I am so overwhelmed.

I have been sick for almost 2 weeks now and just when I thought I was getting better, yesterday I felt really ill again. I took today off work even though I have NO sick time left in my sick bank. I feel like such a bad employee. My boss is old school and believes that no one should ever have a sick day in their entire career so I must be a complete failure to her.

Also, the work association I belong to (The BC association of medical radiation technologists) has not issued me my membership card yet, even though I needed to have it by today (so that my boss would not decrease my wages to a qualified but not registered status). I have e-mailed them asking them to fax the image of the card to her, but have not received a response.

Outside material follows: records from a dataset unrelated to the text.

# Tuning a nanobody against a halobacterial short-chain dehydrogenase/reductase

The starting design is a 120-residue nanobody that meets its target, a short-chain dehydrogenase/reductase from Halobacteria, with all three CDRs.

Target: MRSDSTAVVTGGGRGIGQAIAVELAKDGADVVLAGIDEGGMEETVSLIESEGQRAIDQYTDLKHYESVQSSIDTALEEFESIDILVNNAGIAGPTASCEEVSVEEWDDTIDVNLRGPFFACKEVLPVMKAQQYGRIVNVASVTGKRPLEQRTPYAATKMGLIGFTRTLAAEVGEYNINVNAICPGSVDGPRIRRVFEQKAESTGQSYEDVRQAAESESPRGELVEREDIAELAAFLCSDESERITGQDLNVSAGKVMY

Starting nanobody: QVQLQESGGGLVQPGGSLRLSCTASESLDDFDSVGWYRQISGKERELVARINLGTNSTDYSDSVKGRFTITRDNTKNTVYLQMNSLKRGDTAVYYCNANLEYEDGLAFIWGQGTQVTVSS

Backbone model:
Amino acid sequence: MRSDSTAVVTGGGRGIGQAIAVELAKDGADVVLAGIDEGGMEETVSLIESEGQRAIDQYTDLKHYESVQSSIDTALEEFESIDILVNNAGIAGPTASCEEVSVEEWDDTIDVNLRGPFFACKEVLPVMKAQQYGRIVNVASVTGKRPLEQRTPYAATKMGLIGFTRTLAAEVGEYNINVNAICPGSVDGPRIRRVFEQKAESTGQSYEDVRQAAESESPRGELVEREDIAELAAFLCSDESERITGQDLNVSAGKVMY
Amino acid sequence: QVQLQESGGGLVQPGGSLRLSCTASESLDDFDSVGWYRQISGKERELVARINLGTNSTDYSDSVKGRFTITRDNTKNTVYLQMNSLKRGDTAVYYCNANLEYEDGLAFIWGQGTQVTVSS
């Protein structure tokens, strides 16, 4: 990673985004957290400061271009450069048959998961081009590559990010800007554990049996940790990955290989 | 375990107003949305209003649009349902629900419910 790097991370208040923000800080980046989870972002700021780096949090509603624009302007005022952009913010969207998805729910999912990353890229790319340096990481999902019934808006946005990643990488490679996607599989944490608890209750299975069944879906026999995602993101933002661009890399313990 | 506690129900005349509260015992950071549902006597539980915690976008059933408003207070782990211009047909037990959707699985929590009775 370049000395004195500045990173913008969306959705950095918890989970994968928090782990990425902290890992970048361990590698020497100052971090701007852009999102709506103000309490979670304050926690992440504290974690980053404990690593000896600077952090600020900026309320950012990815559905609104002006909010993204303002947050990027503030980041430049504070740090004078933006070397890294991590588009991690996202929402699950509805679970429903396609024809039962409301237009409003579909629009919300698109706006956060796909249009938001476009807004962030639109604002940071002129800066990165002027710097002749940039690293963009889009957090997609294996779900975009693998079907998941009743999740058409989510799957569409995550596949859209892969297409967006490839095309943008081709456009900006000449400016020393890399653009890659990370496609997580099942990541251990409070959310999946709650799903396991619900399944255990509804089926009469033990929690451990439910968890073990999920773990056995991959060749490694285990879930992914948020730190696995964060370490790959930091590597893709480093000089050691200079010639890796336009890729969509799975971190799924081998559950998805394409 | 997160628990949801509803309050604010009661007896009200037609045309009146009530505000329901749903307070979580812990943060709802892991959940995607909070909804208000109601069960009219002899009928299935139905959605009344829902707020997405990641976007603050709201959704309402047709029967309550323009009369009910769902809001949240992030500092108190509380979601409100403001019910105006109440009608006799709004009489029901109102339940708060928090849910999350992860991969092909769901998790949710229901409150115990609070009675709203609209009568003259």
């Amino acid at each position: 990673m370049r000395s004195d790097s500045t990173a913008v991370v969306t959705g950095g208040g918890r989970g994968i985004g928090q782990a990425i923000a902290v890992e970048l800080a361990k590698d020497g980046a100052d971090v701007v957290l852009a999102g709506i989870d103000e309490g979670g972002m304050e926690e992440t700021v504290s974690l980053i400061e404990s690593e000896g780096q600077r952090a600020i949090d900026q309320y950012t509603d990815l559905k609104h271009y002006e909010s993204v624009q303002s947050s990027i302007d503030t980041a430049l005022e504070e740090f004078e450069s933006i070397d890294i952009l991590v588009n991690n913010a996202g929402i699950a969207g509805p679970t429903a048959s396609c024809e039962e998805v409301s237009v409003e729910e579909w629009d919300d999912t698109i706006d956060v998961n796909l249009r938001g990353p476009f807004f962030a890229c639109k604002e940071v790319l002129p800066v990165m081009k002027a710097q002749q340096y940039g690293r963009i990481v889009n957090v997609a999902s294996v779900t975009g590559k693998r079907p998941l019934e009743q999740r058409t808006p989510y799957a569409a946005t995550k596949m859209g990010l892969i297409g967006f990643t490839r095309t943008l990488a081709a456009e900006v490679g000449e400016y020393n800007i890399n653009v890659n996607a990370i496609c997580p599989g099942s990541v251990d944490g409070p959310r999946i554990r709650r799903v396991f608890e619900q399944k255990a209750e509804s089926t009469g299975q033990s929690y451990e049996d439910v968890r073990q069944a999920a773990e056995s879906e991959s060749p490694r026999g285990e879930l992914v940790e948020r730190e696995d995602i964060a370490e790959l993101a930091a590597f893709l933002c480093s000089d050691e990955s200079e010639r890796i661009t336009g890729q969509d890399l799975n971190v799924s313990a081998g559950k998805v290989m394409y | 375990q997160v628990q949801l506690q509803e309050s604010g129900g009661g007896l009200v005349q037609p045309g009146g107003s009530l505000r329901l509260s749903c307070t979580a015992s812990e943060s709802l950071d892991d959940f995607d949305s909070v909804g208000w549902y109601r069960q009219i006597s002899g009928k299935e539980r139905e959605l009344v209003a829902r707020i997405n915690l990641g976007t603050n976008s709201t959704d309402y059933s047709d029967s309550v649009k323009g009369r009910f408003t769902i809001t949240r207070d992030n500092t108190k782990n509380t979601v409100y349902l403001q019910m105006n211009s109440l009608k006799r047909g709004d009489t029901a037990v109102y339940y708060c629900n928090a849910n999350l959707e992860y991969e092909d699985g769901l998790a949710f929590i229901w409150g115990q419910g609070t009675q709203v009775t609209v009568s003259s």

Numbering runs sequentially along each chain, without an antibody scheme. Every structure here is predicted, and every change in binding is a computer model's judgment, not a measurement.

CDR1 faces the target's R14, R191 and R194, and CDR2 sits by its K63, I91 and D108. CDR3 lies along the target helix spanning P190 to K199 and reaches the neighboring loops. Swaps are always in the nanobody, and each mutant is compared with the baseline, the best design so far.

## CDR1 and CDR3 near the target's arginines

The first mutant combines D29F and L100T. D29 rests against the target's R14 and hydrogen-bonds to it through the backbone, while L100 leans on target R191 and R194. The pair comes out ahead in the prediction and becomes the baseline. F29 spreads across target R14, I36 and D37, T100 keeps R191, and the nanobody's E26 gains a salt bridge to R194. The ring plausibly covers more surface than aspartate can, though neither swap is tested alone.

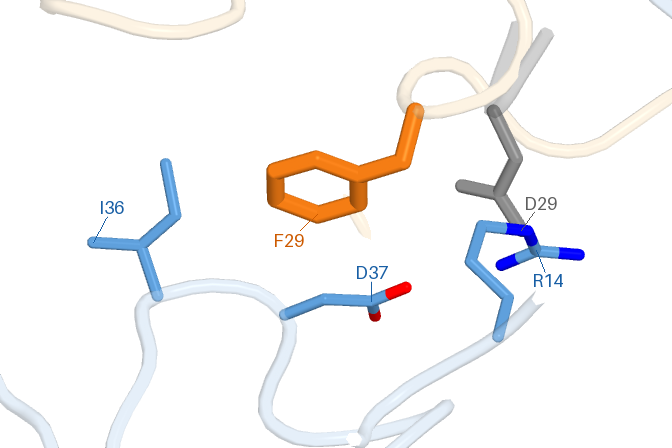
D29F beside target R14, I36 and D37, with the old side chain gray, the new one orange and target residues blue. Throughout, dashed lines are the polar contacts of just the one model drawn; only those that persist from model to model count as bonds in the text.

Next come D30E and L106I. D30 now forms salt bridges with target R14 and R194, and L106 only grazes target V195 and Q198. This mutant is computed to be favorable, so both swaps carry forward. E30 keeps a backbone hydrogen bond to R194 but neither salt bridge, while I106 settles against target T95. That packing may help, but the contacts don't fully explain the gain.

Moving has come to a complete stand still as we have no shelving or storage for ANYTHING and I did not realise this until we actually took the place. Brad and I have been frantically trying to build shelving and storage units from Ikea and Home Depot, but we only have so much money and don't want to spend a ton on a rental unit. This is on top of painting, packing and moving in itself. My sister-in-law is also moving in with us and has not helped us out one bit (except for painting her room, of coarse!)

I have creditors calling me up the yin yang and I can't tell them for sure that payments can be made as Brad and I are broke!

Last night we had a meeting with my step-son's school and we were informed that, after much psychological testing, he has some severe learning disabilities associated with memory and processing, and he has ADHD (which makes a ton of sense but his mother insists on him not being treated with medication, which we were told would cause a huge struggle for him with social issues and learning).

My weight is at an all time high and I DO NOT want to do anything about it as I know I'll fail at it. I KNOW I will as I have a sickness with food. I am a constant over-eater. I can't help myself. There is no plan or magic pill that will ever help me with my weight until I can find a way of not having an addiction to food. I may lose the weight but I will always gain it back until I figure out how to conquer this demon.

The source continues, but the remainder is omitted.